Kite Pharma, Inc. and Daiichi Sankyo Co., Ltd. have revised their existing agreement, a press release reported.
“As the global leader in cell therapy, we are pleased that our partnership with Daiichi Sankyo has brought this innovative therapy to patients in Japan,” Christi Shaw, CEO of Kite, said. “We look forward to building on the momentum to accelerate efforts in Japan to maximize access and impact for patients as part of Gilead and Kite’s expansion into oncology in Japan.”
Under the terms of the updated deal, Marketing Authorization for Yescarta will be transferred to Gilead Sciences K.K. next year.
A Gilead Sciences K.K.-based unit, Kite Cell Therapy Business Unit will be tasked with managing promotion activities in Japan following the authorization transfer.
Initially established in 2017, the agreement between Kite Pharma, Inc. and Daiichi Sankyo Co. grants Daiichi Sankyo exclusive rights to develop, manufacture and commercialize Yescarta in Japan.
Kite’s second manufacturing site in El Segundo, California, U.S. received the greenlight from Japanese regulatory authorities to manufacture Yescarta for Japan, and has scheduled supply production to begin in early 2023, following successful operations at the first approved axicabtagene ciloleucel treatment center in Japan.
Now there are six existing Japanese hospitals authorized to conduct the therapy.

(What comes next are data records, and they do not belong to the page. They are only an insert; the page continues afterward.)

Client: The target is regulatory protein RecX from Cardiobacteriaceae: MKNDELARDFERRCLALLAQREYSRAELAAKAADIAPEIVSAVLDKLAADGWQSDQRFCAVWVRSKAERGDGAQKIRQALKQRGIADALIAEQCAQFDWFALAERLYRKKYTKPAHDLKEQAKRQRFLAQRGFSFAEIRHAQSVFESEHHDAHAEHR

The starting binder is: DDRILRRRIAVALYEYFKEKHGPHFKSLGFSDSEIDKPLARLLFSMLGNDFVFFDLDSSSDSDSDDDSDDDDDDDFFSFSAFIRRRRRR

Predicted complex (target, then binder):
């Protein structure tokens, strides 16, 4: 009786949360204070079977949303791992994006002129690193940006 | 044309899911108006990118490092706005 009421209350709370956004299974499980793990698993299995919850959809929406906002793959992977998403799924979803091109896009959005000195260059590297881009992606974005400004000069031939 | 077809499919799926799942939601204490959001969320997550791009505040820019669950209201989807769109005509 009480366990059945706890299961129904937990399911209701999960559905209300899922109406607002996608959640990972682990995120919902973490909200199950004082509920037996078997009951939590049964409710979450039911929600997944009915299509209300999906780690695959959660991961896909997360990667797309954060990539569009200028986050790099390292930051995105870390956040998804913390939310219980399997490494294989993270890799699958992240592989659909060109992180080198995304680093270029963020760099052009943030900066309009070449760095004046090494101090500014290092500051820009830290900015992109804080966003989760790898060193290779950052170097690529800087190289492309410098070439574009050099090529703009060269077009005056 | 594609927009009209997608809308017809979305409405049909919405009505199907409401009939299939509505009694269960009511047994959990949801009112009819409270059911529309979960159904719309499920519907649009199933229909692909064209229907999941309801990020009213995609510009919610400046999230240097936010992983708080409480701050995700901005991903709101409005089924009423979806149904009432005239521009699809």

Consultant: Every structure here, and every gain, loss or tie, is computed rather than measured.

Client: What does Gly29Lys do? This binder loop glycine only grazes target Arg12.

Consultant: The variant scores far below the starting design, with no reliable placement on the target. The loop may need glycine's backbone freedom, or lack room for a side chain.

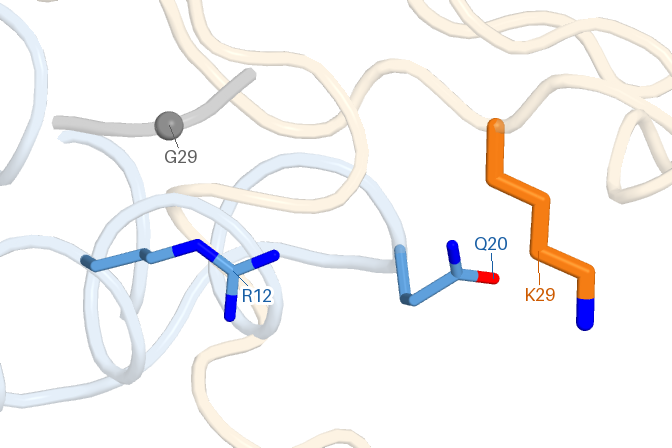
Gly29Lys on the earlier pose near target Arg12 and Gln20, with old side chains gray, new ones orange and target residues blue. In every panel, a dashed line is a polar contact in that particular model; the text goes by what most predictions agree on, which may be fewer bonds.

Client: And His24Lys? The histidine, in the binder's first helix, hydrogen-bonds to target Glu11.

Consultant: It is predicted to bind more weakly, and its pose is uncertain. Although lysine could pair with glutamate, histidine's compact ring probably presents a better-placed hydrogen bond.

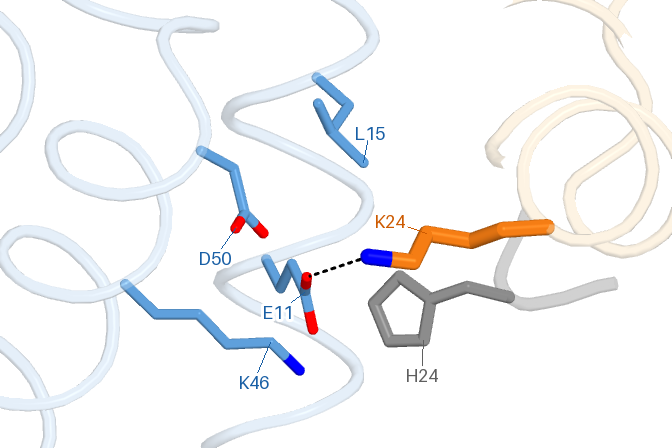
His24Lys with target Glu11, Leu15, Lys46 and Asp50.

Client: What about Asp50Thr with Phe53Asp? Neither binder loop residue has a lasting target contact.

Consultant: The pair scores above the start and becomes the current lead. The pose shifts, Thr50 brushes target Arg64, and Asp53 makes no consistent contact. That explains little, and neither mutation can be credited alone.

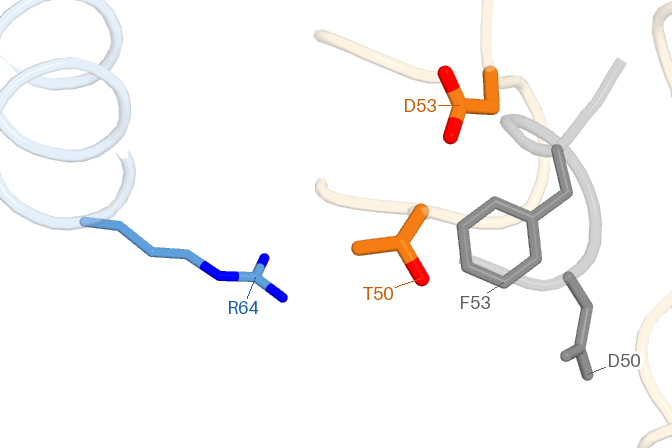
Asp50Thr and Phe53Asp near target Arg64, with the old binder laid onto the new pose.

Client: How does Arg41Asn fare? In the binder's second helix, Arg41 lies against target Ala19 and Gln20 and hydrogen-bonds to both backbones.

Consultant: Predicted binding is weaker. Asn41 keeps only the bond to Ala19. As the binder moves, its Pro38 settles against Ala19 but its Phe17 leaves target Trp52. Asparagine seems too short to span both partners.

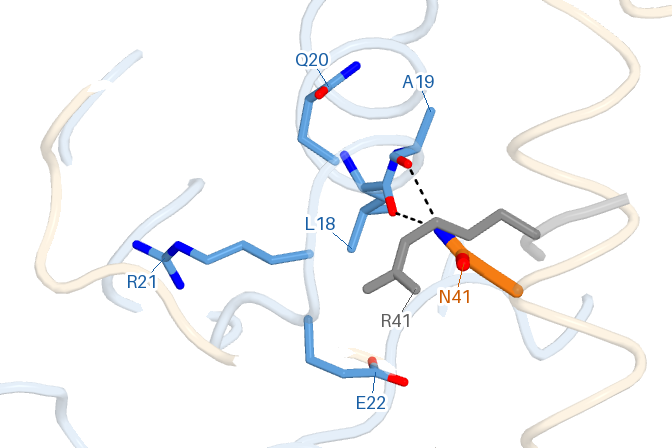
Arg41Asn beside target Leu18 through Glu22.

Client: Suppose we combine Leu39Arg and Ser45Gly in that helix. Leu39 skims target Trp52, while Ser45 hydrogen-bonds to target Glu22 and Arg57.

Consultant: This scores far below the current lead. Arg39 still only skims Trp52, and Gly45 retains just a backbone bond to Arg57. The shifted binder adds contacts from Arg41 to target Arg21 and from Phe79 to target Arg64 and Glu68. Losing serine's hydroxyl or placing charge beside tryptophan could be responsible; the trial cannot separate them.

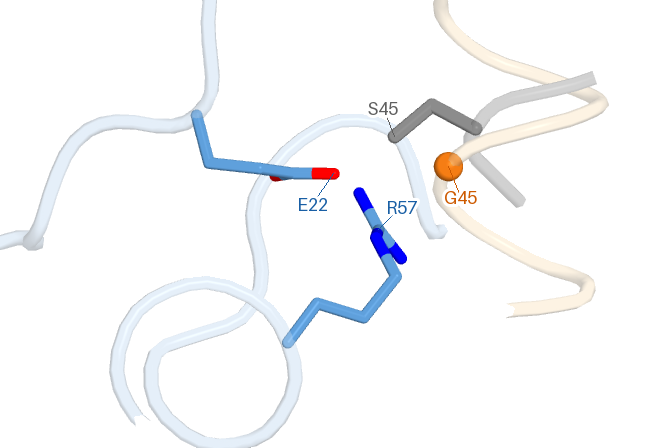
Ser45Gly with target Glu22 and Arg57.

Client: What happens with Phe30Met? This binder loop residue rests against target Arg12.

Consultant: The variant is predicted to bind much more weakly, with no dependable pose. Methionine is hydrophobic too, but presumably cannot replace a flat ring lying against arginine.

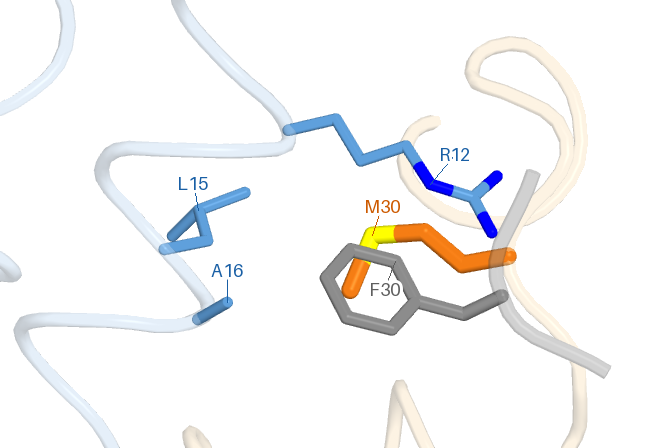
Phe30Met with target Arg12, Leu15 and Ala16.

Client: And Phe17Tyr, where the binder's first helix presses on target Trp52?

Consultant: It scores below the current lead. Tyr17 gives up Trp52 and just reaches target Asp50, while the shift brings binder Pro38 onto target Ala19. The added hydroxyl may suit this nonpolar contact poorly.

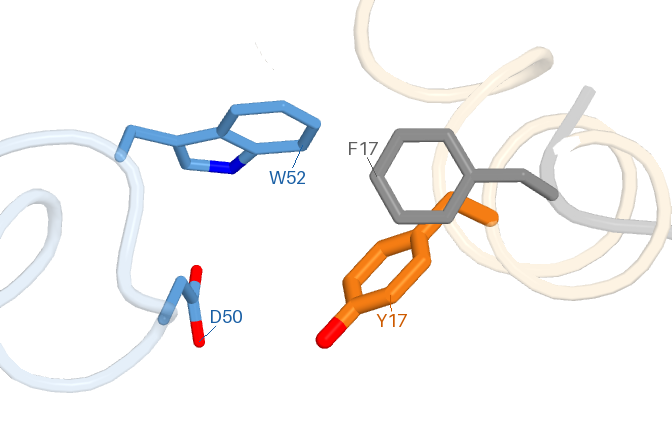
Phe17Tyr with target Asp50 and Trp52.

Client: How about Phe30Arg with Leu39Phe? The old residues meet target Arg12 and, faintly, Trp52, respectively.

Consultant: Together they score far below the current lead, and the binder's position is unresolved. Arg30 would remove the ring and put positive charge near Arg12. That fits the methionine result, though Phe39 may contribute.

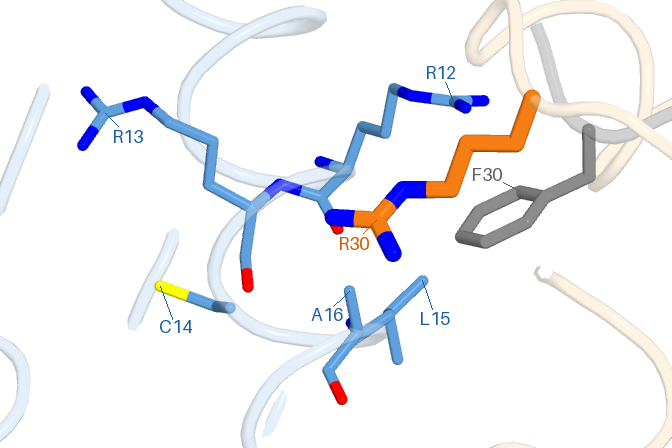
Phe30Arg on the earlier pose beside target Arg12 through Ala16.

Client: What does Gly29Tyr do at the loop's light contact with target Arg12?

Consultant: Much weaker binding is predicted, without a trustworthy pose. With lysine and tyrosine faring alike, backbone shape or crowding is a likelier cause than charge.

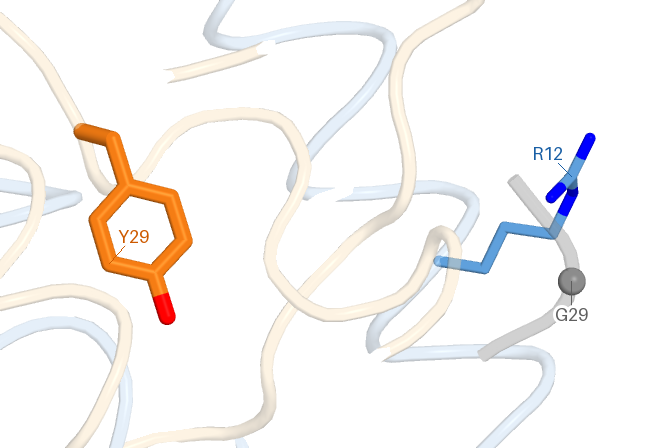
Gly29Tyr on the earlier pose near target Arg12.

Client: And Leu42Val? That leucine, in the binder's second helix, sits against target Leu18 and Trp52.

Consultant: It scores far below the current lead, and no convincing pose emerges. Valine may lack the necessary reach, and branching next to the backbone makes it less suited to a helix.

“We are confident that these changes will benefit patients in Japan by increasing capacity and support broader patient access to this important treatment for blood cancer patients and we remain committed to working together with Kite to ensure a smooth transfer during this transitional period,” senior executive officer, head of Japan Business Unit of Daiichi Sankyo, Shoji Hirashima, said.